### THE TASK
Could you restate word for word every line of the records below, from the first one to the one holding "16, 4: 249950970037490999924004799939879990997507"?

Data extracted from a collection:
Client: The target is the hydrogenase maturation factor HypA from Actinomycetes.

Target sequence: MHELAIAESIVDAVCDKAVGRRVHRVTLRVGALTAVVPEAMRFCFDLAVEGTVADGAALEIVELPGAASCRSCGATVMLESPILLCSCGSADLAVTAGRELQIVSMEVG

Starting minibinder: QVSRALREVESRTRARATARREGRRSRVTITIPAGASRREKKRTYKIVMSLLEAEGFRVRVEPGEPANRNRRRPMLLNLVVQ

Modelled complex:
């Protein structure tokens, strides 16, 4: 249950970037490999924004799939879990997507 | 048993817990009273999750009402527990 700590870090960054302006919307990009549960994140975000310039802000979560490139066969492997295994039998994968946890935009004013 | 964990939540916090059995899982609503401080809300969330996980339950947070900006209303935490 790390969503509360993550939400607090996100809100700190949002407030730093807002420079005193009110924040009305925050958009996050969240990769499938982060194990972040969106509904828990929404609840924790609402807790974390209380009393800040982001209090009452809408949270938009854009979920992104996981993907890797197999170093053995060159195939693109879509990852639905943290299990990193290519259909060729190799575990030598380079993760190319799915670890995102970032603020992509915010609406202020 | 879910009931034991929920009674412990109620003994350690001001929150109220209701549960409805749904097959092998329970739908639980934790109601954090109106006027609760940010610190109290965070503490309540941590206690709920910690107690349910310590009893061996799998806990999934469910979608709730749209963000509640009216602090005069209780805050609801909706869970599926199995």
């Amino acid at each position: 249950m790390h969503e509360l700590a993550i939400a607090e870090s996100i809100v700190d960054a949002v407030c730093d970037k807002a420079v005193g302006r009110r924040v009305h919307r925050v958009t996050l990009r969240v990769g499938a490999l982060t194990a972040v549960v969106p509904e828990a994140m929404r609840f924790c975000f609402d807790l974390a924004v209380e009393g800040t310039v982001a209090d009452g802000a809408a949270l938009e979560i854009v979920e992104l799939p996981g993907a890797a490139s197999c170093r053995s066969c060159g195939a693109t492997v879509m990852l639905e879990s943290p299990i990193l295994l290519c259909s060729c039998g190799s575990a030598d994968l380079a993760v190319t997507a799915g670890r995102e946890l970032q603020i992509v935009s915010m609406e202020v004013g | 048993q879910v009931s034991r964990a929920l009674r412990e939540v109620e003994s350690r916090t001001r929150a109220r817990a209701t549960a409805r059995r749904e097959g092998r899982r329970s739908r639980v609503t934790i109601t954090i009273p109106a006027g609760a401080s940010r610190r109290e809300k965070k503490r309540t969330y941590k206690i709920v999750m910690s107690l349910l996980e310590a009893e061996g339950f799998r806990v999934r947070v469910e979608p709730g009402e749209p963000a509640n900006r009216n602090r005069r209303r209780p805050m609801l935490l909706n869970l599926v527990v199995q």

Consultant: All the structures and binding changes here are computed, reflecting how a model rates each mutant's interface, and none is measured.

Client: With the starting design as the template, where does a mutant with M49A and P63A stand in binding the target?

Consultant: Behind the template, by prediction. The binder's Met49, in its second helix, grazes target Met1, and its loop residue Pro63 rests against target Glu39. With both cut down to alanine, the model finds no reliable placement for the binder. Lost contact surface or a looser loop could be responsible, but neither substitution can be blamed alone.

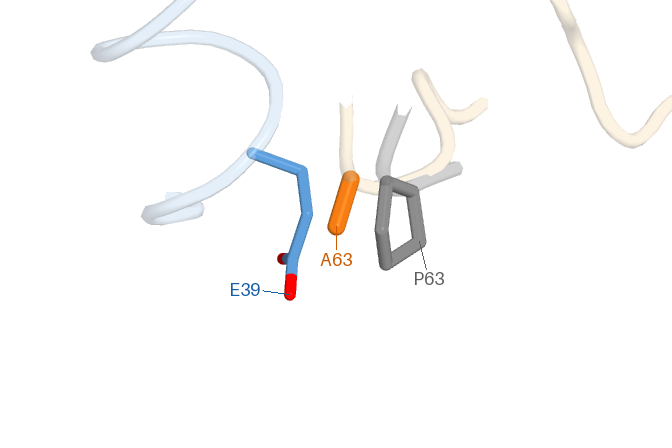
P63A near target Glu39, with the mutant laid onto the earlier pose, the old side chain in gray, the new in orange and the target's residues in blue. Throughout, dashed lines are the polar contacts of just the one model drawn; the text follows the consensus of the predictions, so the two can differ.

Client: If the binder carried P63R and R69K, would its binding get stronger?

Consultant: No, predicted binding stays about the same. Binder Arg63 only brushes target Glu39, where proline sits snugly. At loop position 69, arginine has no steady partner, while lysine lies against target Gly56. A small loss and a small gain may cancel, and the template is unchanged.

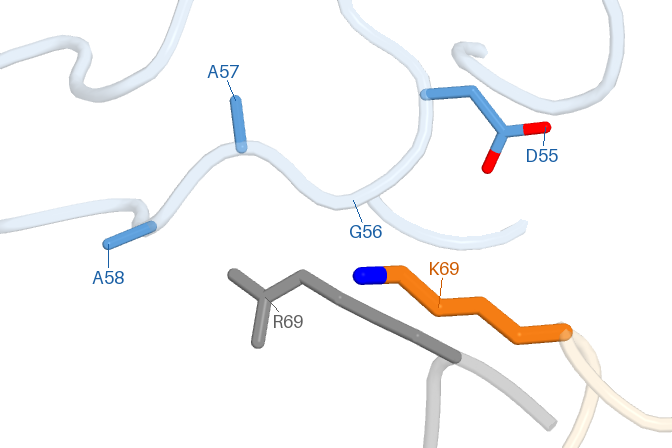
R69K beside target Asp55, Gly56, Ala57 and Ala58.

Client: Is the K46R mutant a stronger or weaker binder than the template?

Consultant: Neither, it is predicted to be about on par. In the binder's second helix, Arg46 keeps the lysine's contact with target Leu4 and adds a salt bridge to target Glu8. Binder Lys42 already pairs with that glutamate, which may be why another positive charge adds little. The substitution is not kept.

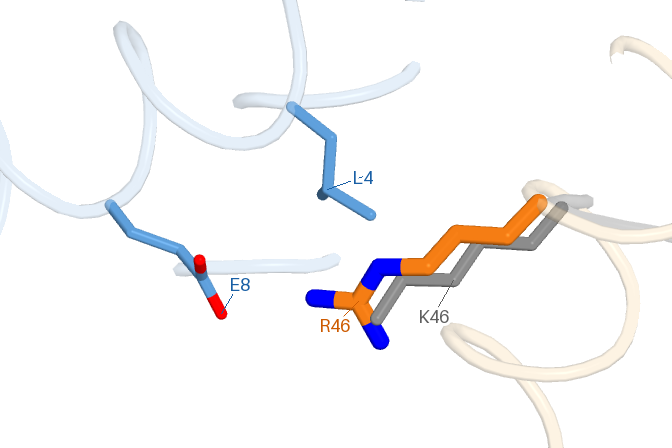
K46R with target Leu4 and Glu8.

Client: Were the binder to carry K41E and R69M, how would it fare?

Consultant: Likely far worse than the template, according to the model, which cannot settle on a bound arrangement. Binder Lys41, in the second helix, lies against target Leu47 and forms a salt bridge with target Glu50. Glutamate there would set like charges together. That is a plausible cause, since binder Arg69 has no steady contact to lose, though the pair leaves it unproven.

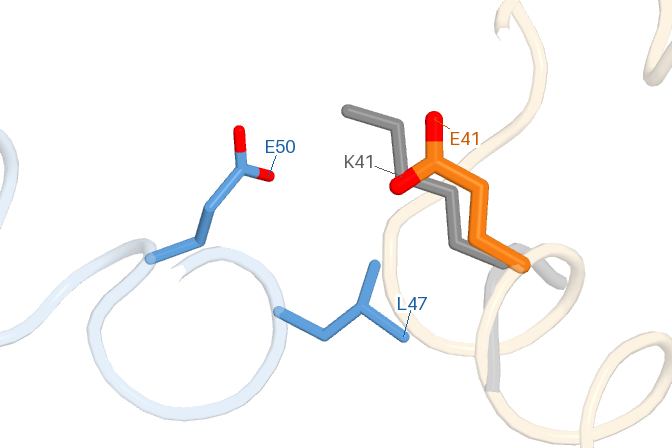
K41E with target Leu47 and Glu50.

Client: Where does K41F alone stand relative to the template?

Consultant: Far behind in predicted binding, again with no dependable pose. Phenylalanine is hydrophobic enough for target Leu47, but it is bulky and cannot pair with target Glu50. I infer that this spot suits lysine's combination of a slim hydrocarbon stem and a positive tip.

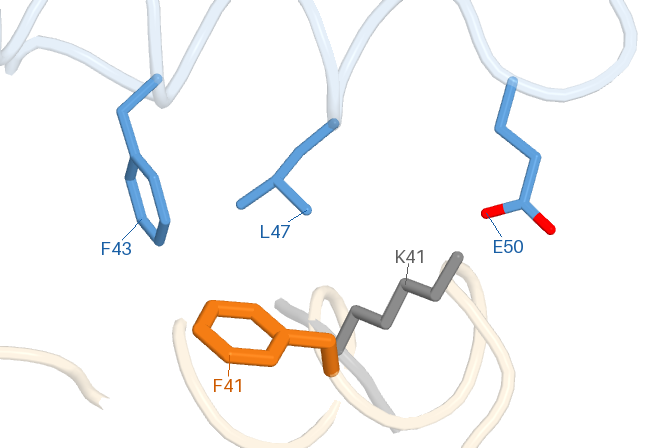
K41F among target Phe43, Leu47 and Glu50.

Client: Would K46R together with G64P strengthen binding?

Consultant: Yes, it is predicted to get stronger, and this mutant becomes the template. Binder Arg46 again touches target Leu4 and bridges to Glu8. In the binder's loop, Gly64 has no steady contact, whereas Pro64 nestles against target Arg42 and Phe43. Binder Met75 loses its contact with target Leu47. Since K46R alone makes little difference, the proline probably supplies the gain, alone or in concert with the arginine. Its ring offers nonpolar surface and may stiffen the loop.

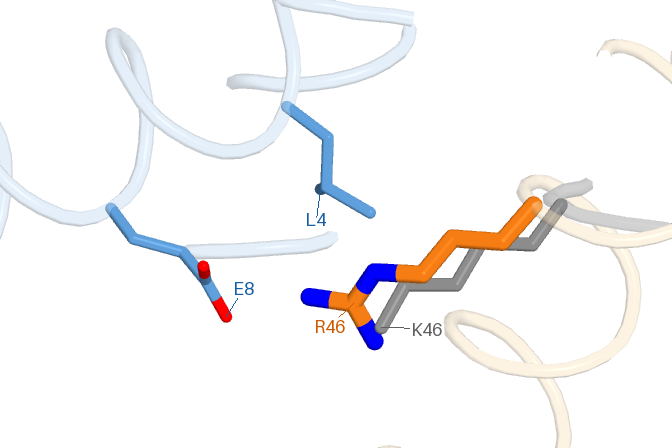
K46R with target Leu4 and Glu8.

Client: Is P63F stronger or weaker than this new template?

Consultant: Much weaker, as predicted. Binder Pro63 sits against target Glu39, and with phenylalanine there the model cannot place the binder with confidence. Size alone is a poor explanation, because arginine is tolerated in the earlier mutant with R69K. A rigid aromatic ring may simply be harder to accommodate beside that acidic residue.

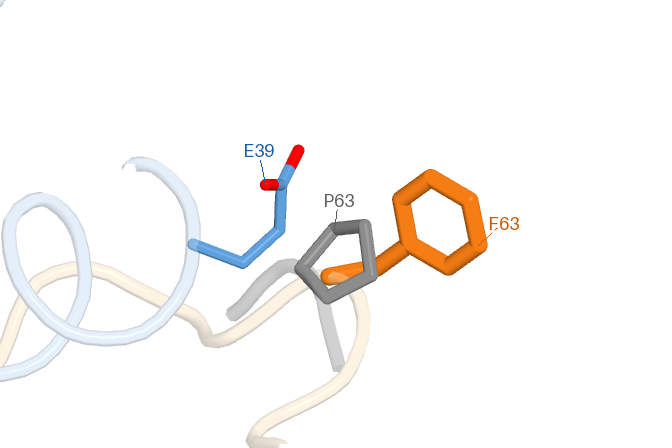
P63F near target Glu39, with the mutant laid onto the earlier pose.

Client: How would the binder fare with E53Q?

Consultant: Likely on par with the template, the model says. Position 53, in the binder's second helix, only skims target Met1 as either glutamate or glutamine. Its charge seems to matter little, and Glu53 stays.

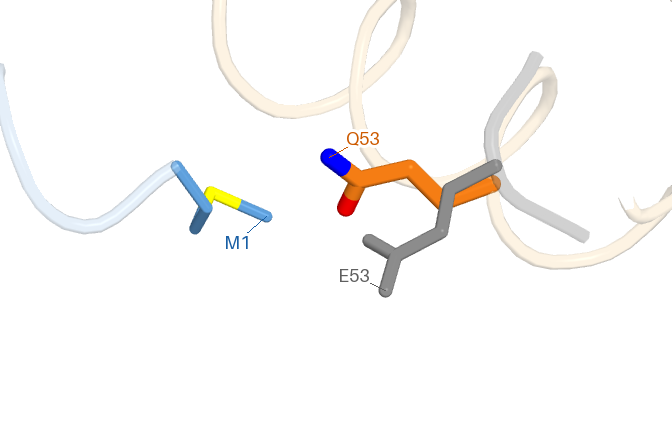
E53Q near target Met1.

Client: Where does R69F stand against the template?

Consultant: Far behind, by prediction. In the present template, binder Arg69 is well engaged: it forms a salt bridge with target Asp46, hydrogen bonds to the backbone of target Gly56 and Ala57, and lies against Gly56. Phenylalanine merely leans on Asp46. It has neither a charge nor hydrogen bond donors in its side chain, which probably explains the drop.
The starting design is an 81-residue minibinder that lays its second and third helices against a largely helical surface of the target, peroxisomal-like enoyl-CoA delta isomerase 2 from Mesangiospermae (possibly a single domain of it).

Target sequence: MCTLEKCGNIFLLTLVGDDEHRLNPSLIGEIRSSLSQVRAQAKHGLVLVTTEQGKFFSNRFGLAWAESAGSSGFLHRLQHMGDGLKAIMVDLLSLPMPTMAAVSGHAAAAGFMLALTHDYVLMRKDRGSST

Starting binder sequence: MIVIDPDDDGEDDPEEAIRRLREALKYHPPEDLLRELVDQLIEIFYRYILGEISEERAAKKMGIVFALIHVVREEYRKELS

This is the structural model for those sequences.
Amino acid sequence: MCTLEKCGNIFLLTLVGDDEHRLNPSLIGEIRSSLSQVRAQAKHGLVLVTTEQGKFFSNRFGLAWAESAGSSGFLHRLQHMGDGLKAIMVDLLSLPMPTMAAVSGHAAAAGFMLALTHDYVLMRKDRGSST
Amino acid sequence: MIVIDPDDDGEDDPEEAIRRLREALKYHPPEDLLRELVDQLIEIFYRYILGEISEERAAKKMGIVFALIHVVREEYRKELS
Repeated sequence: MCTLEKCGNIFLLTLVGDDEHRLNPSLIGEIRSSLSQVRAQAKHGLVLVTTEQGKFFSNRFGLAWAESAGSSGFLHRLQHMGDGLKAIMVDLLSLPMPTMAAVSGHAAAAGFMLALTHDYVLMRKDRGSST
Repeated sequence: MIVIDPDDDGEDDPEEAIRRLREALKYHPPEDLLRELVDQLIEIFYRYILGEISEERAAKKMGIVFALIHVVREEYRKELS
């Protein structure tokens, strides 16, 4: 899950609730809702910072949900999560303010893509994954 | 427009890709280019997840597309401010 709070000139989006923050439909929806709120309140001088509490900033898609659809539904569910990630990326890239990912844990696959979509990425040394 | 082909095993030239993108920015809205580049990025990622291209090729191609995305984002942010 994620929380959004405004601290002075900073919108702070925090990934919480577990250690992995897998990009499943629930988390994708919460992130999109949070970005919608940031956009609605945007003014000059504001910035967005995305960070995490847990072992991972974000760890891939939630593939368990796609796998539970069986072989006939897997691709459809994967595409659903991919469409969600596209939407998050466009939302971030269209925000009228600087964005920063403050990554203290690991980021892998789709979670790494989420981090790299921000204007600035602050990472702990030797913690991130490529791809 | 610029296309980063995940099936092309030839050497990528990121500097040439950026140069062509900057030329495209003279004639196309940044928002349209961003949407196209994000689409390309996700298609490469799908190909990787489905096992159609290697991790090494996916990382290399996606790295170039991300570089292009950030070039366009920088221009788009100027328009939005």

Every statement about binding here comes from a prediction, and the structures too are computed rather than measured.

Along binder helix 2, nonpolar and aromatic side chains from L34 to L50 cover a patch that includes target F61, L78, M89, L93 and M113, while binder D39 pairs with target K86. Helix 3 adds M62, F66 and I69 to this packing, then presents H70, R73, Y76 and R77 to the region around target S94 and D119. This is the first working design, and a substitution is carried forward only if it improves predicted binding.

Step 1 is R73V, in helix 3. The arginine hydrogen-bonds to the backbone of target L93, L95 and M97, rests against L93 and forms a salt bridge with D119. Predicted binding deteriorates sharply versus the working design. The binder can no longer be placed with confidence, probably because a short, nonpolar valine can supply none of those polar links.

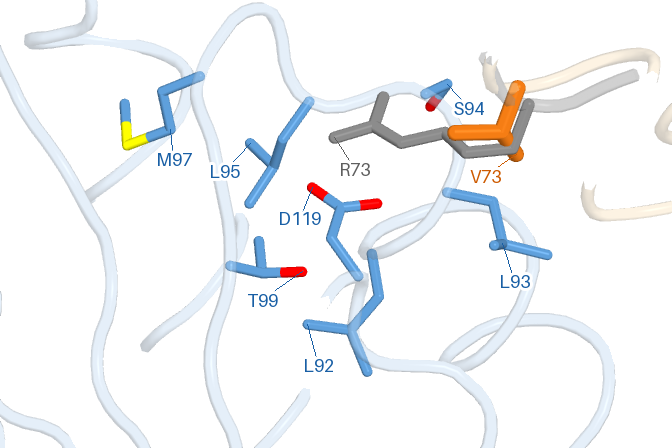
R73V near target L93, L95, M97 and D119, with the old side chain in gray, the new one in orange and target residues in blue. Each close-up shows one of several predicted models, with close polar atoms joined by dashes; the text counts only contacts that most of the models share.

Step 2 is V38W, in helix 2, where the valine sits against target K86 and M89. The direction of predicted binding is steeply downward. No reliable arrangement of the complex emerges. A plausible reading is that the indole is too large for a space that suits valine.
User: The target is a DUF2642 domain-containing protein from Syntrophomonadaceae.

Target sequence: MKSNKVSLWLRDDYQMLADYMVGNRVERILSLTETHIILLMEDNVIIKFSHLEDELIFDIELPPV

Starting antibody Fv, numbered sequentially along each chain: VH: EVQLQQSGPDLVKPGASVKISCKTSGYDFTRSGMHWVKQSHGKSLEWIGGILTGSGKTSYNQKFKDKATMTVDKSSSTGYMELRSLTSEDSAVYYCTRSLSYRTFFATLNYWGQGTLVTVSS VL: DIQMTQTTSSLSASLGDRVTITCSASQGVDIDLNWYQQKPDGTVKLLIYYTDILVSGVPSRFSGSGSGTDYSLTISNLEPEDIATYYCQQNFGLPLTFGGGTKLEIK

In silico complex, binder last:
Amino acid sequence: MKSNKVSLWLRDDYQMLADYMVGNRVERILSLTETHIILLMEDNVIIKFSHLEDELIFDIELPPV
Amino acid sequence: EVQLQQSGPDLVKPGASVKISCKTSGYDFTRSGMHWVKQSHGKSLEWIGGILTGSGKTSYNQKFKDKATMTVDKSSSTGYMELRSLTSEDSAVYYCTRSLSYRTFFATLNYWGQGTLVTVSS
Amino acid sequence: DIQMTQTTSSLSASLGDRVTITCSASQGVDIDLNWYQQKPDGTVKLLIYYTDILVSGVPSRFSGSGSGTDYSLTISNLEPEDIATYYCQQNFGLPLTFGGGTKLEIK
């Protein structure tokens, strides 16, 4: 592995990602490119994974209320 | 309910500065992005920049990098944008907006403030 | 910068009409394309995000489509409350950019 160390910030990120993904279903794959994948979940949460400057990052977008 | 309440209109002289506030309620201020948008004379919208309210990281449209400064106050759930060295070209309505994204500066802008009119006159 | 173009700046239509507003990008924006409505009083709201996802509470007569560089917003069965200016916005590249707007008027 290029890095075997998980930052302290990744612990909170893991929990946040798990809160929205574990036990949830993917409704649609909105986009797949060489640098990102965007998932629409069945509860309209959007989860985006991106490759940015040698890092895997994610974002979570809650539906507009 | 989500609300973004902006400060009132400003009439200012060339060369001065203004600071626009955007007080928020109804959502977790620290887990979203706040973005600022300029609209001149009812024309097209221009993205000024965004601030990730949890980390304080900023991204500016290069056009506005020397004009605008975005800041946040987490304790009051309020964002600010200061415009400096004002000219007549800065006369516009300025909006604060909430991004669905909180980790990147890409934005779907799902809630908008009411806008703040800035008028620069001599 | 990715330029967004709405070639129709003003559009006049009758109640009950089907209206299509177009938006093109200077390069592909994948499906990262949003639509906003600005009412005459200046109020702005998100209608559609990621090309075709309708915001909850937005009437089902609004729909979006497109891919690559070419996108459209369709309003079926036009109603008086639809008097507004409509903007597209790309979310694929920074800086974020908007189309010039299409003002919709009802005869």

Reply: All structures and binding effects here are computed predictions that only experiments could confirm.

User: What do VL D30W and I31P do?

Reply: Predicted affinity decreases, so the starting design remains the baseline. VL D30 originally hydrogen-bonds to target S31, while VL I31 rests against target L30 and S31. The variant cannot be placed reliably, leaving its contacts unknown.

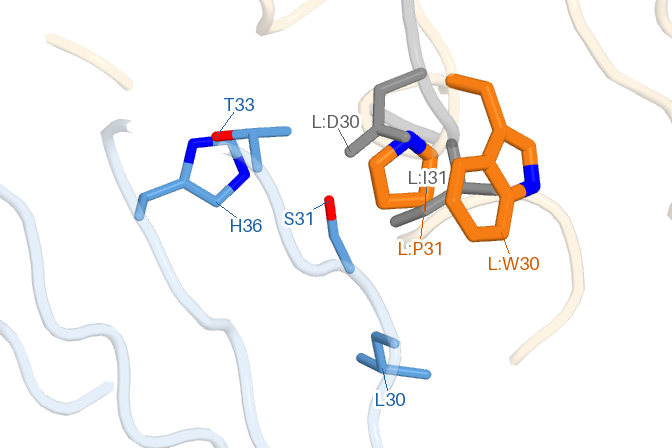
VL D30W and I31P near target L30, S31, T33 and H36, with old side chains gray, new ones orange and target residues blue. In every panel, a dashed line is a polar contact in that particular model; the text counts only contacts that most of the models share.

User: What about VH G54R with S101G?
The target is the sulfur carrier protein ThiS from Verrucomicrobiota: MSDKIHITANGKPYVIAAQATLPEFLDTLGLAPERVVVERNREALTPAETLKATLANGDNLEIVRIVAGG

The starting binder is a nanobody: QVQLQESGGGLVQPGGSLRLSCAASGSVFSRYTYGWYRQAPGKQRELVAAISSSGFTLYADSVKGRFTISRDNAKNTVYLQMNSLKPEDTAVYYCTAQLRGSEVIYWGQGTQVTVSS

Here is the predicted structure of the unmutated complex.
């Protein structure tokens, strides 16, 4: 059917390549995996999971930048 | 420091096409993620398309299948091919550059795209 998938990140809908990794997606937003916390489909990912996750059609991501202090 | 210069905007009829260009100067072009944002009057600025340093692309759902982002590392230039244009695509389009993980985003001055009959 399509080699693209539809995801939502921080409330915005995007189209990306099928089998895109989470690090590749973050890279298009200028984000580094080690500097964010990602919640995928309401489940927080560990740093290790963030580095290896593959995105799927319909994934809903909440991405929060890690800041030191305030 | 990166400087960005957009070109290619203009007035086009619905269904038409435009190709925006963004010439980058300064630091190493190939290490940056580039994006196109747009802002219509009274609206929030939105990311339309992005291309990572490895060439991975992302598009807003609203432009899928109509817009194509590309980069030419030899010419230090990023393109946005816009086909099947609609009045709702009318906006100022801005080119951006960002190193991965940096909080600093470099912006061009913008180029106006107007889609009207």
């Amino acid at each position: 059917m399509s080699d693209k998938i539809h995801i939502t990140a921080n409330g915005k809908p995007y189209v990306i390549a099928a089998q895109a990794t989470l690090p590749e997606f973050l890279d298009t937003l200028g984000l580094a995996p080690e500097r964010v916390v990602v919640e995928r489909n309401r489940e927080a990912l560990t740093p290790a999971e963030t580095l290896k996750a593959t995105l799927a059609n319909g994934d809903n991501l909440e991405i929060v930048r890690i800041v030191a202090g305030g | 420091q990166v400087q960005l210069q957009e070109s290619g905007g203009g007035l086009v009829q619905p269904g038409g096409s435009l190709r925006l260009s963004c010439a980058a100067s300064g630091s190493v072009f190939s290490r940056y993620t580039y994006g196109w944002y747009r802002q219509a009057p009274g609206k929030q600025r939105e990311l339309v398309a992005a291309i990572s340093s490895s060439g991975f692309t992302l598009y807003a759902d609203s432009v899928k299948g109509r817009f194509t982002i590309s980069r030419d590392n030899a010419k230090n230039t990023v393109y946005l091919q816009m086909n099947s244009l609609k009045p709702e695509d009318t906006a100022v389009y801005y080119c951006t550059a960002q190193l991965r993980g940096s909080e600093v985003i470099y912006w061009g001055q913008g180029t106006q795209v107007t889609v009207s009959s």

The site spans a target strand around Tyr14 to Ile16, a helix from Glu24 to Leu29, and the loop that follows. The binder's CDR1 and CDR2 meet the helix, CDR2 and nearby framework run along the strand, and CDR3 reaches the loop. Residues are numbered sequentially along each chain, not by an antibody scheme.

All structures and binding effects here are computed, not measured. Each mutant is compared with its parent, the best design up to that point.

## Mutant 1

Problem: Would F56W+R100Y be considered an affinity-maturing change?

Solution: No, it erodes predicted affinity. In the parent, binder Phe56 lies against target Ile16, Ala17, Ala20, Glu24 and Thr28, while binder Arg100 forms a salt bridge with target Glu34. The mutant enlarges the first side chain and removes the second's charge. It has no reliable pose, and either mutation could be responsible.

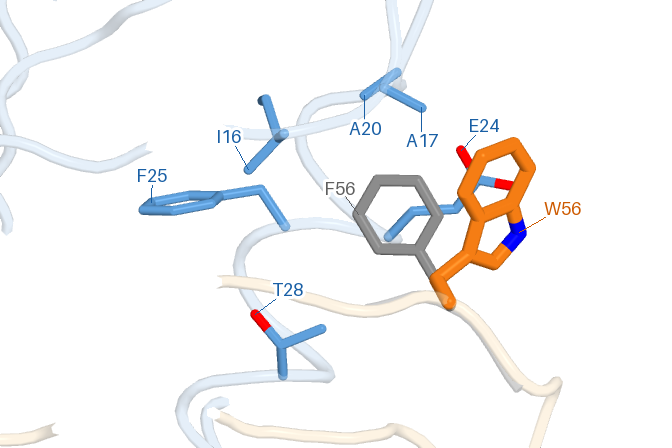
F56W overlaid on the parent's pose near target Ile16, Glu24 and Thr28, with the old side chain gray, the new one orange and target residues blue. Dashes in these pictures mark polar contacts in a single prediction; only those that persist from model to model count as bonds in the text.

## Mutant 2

### EXPECTED OUTPUT
Client: The target is the hydrogenase maturation factor HypA from Actinomycetes.

Target sequence: MHELAIAESIVDAVCDKAVGRRVHRVTLRVGALTAVVPEAMRFCFDLAVEGTVADGAALEIVELPGAASCRSCGATVMLESPILLCSCGSADLAVTAGRELQIVSMEVG

Starting minibinder: QVSRALREVESRTRARATARREGRRSRVTITIPAGASRREKKRTYKIVMSLLEAEGFRVRVEPGEPANRNRRRPMLLNLVVQ

Modelled complex:
């Protein structure tokens, strides 16, 4: 249950970037490999924004799939879990997507 | 048993817990009273999750009402527990 700590870090960054302006919307990009549960994140975000310039802000979560490139066969492997295994039998994968946890935009004013 | 964990939540916090059995899982609503401080809300969330996980339950947070900006209303935490 790390969503509360993550939400607090996100809100700190949002407030730093807002420079005193009110924040009305925050958009996050969240990769499938982060194990972040969106509904828990929404609840924790609402807790974390209380009393800040982001209090009452809408949270938009854009979920992104996981993907890797197999170093053995060159195939693109879509990852639905943290299990990193290519259909060729190799575990030598380079993760190319799915670890995102970032603020992509915010609406202020 | 879910009931034991929920009674412990109620003994350690001001929150109220209701549960409805749904097959092998329970739908639980934790109601954090109106006027609760940010610190109290965070503490309540941590206690709920910690107690349910310590009893061996799998806990999934469910979608709730749209963000509640009216602090005069209780805050609801909706869970599926199995």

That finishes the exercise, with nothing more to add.